Approaching Border Delimitation Deadline May Force Moscow to Assert Greater Control in North Caucasus

Paul Goble

            Staunton, July 23 – Vladimir Putin has ordered that all the federal subjects in Russia resolve any border disputes with their neighbors by the end of 2021, a deadline that some in the North Caucasus are unlikely to meet without significantly expanded intervention by Moscow, something the center faces difficulties in doing, Ivan Klyzszcz says.

            The doctoral candidate at the University of Tartu says that Moscow has now recognized that is economic policy in the region has failed and called for changes over the next few months, but the Kremlin has been unwilling to change the political landscape in the region by changing regional leaders on whom it relies (ridl.io/ru/novyj-podhod-kremlja-k-skfo/).

            That combination means that social tensions remain high even though violence has declined and that current regional leaders have little interest in reaching agreement lest any concessions undermine their standing with the population. To break this logjam, Moscow may have to step up pressure, possibly to levels not seen since the time of the Sochi Olympics (rbc.ru/opinions/economics/18/06/2021/60cc96839a7947e4fb013b29).

            The protests in Ingushetia over the land deal between former republic head Yunus-Bek Yevkurov and Chechnya’s Ramzan Kadyrov are a warning of what could happen if the economy remains in recession and current political elites seek to reach the border agreements Moscow requires without such repressive actions from the center.

            At present, Klyszcz continues, there are two major border disputes that could erupt. The first is between Ingushetia and North Ossetia over the Prigorodny District which led to a war in the early 1990s and the flight of some 60,000 Ingush from that territory which had belonged to Ingushetia before Stalin’s deportation of that nation to Central Asia.

            And the second is between Chechnya and Daghestan over districts in the latter which had belonged to Chechnya before 1944 and which continue to be populated by Chechens who have become increasingly restive in recent years about being run from Makhachkala rather than from Grozny.

            Moscow had hoped that economic development would overcome all these problems and thus allow it to keep in place its political appointments in these republics, but that has clearly not been the case. Unemployment and poverty remain especially high in the republics where border disputes are the most serious.

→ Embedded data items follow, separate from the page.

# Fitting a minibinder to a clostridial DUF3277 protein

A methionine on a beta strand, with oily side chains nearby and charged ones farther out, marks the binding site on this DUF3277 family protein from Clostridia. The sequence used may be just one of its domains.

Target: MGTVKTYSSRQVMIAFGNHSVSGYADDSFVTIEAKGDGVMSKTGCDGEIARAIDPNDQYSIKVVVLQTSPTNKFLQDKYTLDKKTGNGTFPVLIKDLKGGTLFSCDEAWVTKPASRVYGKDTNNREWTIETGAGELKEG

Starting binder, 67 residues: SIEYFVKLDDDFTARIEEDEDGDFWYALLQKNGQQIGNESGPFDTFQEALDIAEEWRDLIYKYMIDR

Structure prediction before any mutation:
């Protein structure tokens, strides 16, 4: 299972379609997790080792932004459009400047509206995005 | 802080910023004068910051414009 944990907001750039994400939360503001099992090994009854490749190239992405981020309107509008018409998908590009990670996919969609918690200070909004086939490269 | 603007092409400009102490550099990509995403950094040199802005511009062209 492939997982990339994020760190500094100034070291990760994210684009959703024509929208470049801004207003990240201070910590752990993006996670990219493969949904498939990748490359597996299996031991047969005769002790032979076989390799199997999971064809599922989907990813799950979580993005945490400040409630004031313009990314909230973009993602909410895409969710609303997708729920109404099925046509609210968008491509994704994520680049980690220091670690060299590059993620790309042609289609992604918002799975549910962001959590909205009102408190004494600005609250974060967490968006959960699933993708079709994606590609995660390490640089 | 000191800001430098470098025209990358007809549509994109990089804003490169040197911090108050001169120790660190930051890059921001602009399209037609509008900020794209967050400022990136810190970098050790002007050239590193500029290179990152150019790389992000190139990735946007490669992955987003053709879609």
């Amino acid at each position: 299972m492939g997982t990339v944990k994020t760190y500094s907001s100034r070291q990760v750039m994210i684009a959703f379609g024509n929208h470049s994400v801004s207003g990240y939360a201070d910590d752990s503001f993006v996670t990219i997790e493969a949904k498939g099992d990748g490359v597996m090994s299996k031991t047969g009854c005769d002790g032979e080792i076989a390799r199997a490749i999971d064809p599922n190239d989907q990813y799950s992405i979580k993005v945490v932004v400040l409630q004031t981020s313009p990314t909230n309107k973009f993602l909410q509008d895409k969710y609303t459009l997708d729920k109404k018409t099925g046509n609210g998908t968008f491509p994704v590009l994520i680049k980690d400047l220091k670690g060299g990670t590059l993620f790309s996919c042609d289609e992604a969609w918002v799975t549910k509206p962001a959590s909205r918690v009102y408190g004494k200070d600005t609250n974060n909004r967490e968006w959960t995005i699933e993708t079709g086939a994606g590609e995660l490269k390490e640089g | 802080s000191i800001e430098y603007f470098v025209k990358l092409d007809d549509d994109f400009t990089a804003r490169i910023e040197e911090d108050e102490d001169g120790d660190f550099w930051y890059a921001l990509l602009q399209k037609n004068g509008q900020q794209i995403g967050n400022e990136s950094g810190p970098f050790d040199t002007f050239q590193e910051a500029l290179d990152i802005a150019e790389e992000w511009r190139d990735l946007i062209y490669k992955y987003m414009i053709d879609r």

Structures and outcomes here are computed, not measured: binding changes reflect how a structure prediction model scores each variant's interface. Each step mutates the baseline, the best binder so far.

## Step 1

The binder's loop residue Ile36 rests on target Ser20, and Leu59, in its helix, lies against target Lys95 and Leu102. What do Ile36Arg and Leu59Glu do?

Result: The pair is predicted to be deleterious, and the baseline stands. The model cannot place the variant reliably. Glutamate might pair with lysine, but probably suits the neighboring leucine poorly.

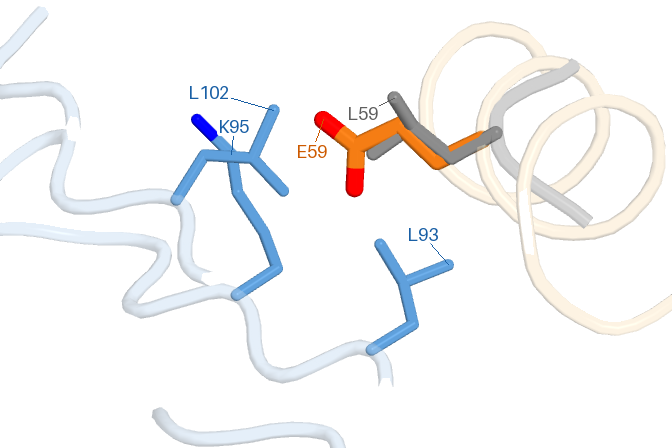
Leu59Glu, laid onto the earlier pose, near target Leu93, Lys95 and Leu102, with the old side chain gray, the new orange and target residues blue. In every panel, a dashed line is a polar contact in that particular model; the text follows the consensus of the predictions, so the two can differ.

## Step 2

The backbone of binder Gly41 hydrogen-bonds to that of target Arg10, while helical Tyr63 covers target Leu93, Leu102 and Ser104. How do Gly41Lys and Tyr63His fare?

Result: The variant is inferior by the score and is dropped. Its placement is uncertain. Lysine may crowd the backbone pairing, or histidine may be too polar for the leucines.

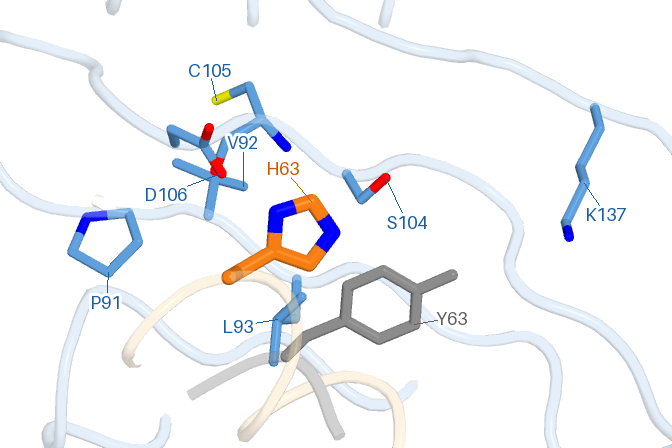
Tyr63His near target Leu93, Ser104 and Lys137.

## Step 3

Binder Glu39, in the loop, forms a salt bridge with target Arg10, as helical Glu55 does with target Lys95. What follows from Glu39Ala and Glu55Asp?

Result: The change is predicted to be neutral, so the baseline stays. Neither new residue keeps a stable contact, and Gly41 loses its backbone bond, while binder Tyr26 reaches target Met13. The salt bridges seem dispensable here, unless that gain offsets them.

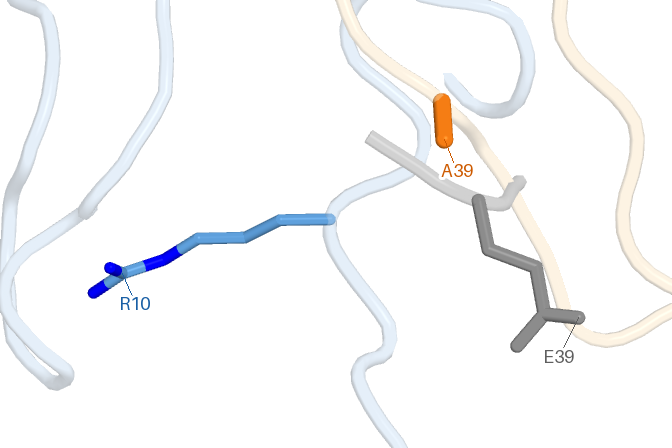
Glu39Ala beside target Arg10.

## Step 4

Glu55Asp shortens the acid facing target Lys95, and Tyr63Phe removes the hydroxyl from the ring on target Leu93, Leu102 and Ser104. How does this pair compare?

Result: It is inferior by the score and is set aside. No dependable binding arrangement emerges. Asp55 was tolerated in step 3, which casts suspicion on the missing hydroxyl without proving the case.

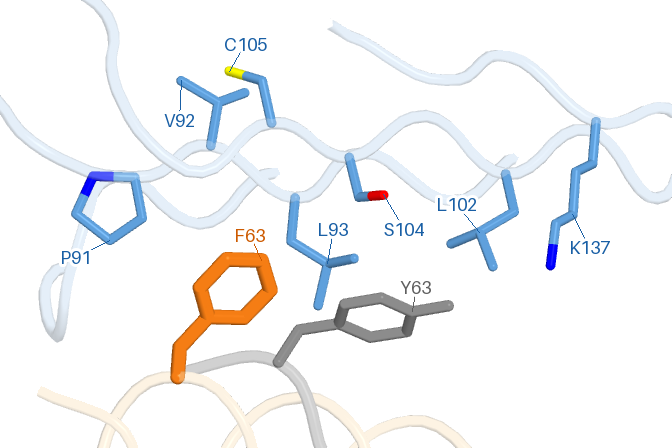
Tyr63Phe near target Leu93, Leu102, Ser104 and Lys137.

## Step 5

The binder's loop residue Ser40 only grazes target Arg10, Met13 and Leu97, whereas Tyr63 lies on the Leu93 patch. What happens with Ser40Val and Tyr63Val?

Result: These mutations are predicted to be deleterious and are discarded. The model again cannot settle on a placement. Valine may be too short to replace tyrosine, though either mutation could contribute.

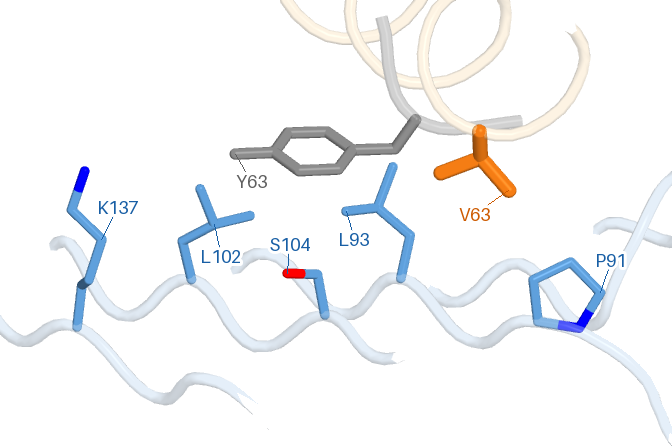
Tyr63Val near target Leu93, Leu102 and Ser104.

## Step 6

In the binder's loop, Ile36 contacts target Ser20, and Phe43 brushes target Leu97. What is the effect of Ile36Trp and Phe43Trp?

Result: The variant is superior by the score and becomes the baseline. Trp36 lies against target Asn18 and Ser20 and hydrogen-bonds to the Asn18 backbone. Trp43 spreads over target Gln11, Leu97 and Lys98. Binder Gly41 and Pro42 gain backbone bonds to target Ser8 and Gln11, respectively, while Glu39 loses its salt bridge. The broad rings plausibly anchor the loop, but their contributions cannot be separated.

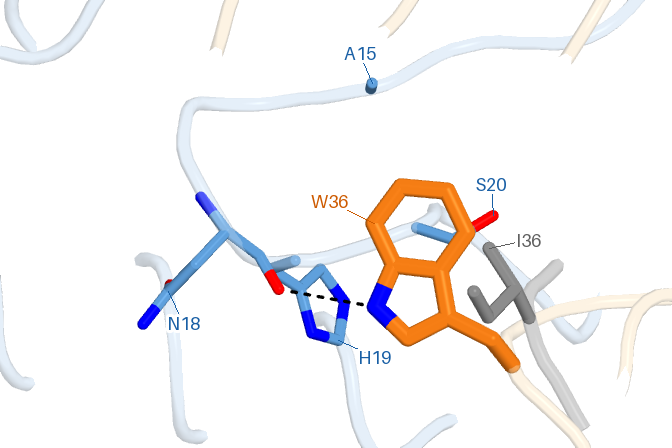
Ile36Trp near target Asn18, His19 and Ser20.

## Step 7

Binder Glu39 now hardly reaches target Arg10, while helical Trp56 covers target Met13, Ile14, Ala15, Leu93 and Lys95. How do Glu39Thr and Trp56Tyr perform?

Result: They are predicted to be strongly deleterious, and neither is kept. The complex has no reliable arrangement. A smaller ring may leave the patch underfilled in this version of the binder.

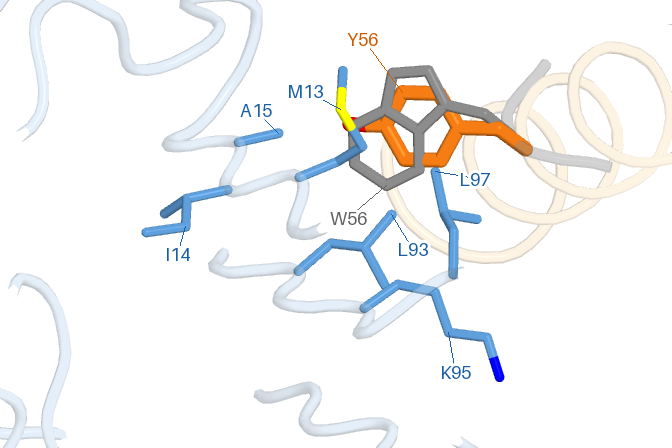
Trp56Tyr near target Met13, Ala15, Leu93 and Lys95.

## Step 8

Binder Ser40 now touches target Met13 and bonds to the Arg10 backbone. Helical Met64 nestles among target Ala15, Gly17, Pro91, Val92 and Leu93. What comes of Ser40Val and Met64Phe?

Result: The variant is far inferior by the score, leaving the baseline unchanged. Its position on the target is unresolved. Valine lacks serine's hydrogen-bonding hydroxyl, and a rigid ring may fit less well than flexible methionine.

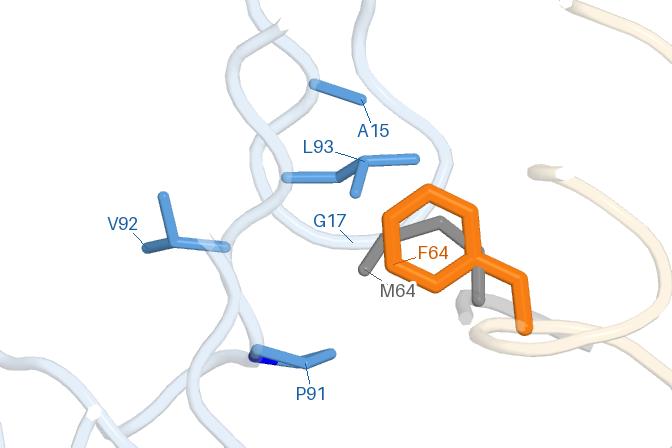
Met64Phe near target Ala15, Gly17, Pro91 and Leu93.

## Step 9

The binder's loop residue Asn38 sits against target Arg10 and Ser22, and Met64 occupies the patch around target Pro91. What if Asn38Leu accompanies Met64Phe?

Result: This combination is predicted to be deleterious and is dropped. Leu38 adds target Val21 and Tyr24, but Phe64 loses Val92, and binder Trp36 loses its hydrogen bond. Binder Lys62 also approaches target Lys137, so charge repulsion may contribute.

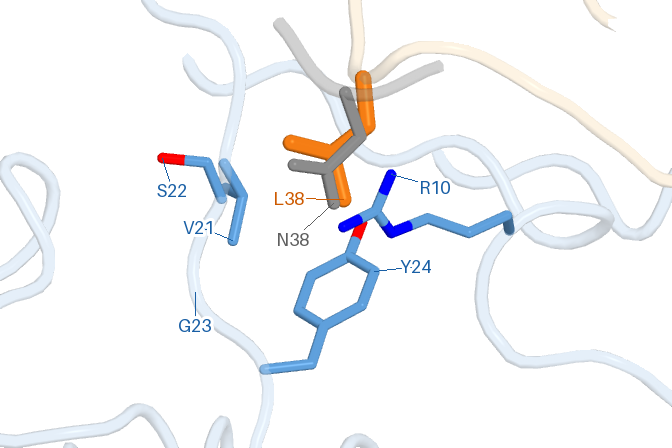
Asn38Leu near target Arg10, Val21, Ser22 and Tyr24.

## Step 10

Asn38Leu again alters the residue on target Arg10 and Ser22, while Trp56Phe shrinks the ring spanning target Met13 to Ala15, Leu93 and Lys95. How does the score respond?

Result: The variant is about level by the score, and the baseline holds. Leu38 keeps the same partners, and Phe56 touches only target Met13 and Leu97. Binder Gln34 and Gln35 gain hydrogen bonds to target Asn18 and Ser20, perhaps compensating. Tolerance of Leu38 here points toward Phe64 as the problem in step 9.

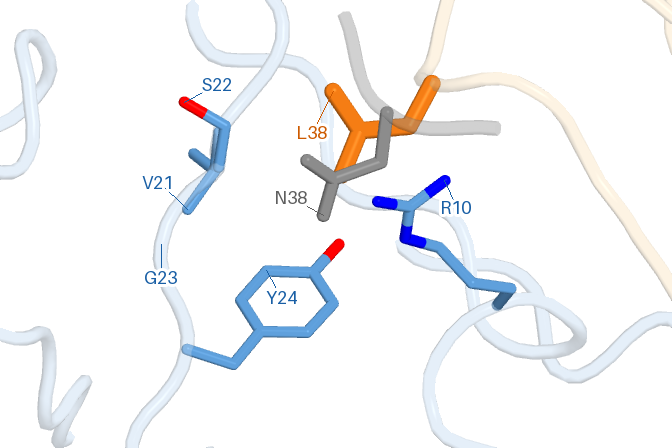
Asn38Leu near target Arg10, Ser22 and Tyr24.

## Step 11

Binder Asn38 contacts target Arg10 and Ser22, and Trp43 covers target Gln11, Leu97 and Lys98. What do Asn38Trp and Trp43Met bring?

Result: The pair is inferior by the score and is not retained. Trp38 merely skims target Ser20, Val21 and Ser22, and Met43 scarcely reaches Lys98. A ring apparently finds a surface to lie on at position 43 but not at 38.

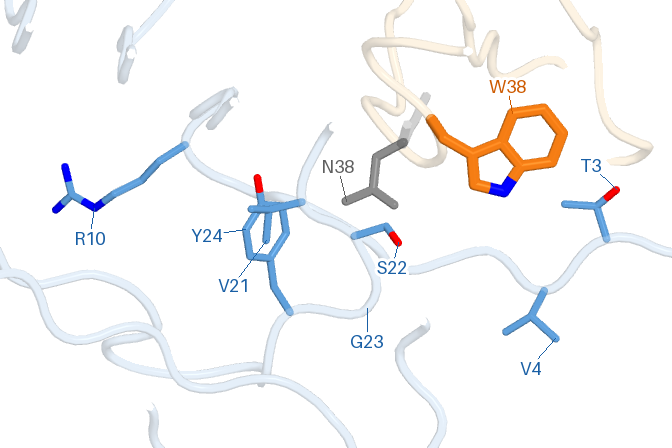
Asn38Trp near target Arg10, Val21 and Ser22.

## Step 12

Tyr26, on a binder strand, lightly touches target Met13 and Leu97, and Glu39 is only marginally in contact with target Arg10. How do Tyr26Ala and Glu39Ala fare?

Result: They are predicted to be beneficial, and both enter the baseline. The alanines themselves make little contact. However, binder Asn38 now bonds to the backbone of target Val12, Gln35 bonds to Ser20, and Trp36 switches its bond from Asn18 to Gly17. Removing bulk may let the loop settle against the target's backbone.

            Two of the three republic leaders involved have already been forced out, Yevkurov in Ingushetia and Vladimir Vladimirov in Daghestan. Moscow shows no sign of being willing to dispense with Ramzan Kadyrov, and it certainly doesn’t want to signal that popular unrest will force its hand again.

            Consequently, Klyszcz suggests, Moscow is very soon going to have to make some fundamental changes. In the absence of economic growth, it will either have to change cadres, increase its own role, or give up on meeting the delimitation deadline, any one of which will give the center a black eye.

            That makes delay the most likely way forward, but precisely because the people and leaders in the North Caucasus will see that their resistance to what Moscow wants as the cause of that decision at the center, such a decision by the Kremlin puts off the immediate problem but only at the cost of making it worse down the pike.